More than likely your body mechanics aren’t working like an athlete, but do they work well for your level of activity? It doesn’t matter if you move like an athlete, as long as your body is moving. But, the key is to move your body correctly and safely.
Just because you aren’t an Olympian doesn’t mean your body mechanics are any less vulnerable or significant than that of an athlete. And, you still need to be aware of how those mechanics can help your lifestyle or severely hinder your lifestyle, how your body needs to be treated, how your body mechanics work, and what to do when something breaks down.
The Mechanics of a Body
Just like a car, we have all these working parts. If the engine isn’t running well, the rest of the car breaks. This is the same way the body works. If the heart, the engine, isn’t running well..well, you can guess or know the rest. It’s important that we keep the body in tip-top shape. This means we go for regular checkups, we eat healthily, we exercise, we get adjustments, we meditate, and we care for ourselves.
If you are an athlete, you know when something isn’t right. It could be as small as you slept in the wrong position, that next day you will get up and know your body isn’t working properly. That is how fine-tuned an athlete’s body is. The average person might not be as self-aware of what their bodies are doing or need to do. For instance, if you are tired, your body is telling you to sleep or that a hormone could be out of whack. If you have knee pain, it could be coming from your back, they way you stand, walk, or even sit.
The mechanics aren’t just the guts of the car or the guts of you; they are the bones, joints, tendons, and muscle. It all needs to work together to be that well-oiled machine it can be.
What To Do When The Mechanics Fail
It’s no fun to suffer an injury or to age and have our body mechanics begin to fail, but when you start to experience any pain, especially chronic pain, it’s time to take action.
The purpose of our mechanics is to climb trees, run, throw and carry. We make adaptations to the way our body is used which results in bad alignment and faulty mechanics. For instance, we bend over our phones, computers, and tablets all day. What can we do to correct this so mechanically we are in the best shape possible?
At the core of any athletes or any person’s wellness for their body should be through postural and movement analysis. Our bodies are complicated and treating the mechanics can be done through prevention and ongoing maintenance. Let’s learn about each.
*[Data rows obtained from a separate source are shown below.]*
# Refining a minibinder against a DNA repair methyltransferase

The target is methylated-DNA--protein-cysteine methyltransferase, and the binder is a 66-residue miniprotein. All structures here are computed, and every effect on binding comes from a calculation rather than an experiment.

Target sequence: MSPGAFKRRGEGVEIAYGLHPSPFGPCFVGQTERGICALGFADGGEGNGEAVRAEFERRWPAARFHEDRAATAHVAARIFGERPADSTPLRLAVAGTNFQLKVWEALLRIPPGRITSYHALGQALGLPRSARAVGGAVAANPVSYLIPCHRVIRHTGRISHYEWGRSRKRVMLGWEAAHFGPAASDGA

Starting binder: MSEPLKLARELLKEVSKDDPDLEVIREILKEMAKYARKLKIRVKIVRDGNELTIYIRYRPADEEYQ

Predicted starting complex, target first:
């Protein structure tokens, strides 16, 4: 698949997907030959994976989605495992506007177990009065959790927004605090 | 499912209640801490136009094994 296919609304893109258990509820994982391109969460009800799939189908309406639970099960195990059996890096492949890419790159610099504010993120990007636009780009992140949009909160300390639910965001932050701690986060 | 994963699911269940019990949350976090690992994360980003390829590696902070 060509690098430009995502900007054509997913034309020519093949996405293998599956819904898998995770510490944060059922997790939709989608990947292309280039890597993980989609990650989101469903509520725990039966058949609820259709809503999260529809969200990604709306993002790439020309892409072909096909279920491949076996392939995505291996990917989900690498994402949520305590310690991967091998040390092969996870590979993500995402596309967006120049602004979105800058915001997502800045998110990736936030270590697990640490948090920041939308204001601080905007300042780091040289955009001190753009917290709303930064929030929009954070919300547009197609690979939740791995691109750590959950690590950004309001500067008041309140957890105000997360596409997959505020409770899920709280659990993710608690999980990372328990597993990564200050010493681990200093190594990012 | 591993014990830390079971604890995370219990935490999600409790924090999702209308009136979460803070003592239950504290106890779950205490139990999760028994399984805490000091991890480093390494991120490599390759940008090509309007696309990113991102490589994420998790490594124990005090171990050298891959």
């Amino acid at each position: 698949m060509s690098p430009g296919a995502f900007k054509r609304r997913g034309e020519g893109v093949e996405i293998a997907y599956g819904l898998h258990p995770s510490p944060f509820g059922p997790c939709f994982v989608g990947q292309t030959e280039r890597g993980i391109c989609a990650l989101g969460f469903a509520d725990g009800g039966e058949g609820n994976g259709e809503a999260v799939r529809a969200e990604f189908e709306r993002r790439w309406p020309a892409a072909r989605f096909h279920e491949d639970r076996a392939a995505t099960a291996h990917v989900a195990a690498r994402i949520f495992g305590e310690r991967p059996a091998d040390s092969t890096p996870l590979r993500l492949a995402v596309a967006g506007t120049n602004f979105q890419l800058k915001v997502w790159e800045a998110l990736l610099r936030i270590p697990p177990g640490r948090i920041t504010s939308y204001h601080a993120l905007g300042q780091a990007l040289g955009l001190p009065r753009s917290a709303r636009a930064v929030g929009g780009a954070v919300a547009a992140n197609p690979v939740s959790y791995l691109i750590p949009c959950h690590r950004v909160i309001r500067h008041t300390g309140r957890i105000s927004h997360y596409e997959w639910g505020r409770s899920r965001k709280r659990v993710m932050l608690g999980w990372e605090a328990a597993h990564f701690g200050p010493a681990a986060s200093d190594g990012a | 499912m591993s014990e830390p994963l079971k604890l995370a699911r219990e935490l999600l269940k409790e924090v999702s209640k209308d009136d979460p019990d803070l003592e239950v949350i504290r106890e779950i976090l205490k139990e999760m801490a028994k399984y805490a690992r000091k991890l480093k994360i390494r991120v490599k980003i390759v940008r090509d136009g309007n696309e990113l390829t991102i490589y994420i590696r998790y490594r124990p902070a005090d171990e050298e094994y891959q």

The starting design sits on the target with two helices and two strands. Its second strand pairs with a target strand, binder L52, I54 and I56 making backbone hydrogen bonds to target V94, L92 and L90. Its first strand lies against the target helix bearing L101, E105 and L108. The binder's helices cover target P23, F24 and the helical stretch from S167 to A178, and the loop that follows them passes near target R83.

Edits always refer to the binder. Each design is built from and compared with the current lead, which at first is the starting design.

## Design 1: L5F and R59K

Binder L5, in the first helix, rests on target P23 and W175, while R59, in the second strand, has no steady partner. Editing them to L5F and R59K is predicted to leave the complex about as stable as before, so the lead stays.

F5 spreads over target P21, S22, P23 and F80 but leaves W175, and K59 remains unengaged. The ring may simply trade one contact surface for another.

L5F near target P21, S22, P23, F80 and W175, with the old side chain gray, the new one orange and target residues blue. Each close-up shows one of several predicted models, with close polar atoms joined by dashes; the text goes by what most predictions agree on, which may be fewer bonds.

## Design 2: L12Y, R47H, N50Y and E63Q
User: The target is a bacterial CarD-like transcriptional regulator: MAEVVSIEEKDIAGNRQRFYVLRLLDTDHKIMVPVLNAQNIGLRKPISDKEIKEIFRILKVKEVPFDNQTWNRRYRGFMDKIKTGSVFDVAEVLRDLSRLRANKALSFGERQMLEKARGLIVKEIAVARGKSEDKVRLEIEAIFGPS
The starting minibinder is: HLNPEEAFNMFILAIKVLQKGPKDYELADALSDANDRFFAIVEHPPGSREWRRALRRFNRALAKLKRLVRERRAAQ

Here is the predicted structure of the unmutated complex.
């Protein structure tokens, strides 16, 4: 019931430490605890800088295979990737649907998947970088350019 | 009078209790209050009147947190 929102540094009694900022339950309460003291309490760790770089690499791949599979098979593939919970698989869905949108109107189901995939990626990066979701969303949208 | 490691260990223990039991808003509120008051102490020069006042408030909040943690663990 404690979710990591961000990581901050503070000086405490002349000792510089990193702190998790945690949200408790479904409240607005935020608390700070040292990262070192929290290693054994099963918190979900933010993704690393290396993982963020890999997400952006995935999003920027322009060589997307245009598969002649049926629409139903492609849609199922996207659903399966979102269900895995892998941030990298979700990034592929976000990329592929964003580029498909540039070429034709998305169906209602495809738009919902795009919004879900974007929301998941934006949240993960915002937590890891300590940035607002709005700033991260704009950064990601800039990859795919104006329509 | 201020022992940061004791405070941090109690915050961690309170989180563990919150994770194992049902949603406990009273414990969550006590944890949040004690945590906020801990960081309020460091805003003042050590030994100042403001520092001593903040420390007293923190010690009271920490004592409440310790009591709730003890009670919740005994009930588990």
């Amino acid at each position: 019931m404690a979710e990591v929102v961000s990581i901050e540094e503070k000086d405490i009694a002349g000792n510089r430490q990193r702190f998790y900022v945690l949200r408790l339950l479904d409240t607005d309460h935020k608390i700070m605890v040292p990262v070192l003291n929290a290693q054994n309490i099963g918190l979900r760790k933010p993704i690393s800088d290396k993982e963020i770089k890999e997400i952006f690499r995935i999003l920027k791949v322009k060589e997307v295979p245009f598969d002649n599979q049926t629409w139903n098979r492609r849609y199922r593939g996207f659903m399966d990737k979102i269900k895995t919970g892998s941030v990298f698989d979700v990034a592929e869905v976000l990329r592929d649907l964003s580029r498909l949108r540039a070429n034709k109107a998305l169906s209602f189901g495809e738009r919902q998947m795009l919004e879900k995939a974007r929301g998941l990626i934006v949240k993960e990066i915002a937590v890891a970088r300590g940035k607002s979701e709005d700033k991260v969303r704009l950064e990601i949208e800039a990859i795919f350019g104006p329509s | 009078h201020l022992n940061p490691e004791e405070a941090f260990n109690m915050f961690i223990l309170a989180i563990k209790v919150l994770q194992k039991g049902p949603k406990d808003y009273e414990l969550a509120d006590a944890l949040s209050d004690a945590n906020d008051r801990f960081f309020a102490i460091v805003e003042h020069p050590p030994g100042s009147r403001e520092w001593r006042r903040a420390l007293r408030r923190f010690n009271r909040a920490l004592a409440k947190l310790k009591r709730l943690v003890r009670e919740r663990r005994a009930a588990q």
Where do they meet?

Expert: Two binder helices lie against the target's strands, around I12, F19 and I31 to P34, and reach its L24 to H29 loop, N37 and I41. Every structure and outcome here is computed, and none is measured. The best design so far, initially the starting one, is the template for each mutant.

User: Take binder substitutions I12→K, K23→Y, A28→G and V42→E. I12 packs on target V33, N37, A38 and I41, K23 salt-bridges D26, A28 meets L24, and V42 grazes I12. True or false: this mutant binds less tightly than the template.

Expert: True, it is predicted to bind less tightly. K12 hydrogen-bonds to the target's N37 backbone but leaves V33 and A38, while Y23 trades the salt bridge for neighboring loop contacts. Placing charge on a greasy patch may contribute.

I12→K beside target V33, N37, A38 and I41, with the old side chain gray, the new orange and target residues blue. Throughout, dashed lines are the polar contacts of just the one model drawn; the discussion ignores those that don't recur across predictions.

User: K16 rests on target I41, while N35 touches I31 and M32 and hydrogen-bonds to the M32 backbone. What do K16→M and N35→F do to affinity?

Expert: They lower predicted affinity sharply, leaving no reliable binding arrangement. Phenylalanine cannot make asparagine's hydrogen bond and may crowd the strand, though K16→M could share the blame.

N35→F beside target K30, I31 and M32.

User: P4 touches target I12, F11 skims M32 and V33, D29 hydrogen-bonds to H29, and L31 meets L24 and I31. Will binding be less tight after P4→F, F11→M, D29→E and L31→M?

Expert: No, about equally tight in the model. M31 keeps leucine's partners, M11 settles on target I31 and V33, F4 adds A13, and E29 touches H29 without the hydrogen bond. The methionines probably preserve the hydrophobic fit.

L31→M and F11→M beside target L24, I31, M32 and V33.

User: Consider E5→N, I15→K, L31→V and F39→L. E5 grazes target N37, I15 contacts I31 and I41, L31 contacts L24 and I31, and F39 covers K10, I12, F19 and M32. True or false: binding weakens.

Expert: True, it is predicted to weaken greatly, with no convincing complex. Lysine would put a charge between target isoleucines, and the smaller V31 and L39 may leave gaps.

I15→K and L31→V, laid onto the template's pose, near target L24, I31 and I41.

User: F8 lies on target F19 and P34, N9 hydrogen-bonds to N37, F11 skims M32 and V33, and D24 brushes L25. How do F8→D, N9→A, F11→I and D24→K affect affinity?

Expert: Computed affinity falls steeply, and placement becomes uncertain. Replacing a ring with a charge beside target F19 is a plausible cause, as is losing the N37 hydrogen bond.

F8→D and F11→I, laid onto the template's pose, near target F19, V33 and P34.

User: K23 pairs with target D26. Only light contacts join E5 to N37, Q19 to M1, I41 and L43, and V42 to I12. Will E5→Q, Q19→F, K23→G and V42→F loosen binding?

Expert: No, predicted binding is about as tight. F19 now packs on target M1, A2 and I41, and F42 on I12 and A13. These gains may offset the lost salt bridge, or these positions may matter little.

Mechanics of the Spine/Lower Back
If your fingers or toes tingle, it could be a problem with your spine or lower back. Many times, this is overlooked as a cause, and doctor’s think it might have to do with nerve compression. This makes sense, but when you are an athlete, your lower back, and your spine can take a beating. The body is interconnected, and it can rarely be treated or addressed in isolation.
Spine anatomy is as follows: cervical, thoracic and lumbar spine with seven, twelve and five vertebrae respectively, plus the sacrum and tailbone. Now, this is how your body connects to the spine.
The Shoulder blades or scapulae articulate with the ribs which articulate with the spine. Because the thoracic spine often lacks mobility in extension, it can affect the motion of the shoulder and cause pain in a swimmer, gymnast, pitcher or tennis player.
The maintenance for this would be functional strength training, chiropractic adjustments, heat to keep the muscle loose, and a proper stretching routine periodically during the day.
Similar problems can form in the hips from the spine. For instance, tennis players who twist often can put strain and stress on their hip joints, causing them to wear down over the years. Runners can also experience hip problems as can any athlete who is in motion and changes direction quickly.
The maintenance is core strengthening exercises to increase stability, chiropractic adjustments, fascia rollers, and stretching. Yoga is great if you have hip problems because it gently stretches the muscles and tendons without putting stress on them.
A stiff spine is like a broken suspension. Ground reaction forces do not get absorbed up the chain which can cause problems at the feet and knees for runners and other athletes that pound the ground.
Maintain Body Mechanics
The bottom line is that keeping the mechanics of your body, whether you walk for fun, run for sport, hike because you love mountains or are a professional athlete takes work. Think about core strengthening exercises, stretching to keep your spine loose, and regular visits to be adjusted.
If you take care of your body, just like your car, it will take care of you.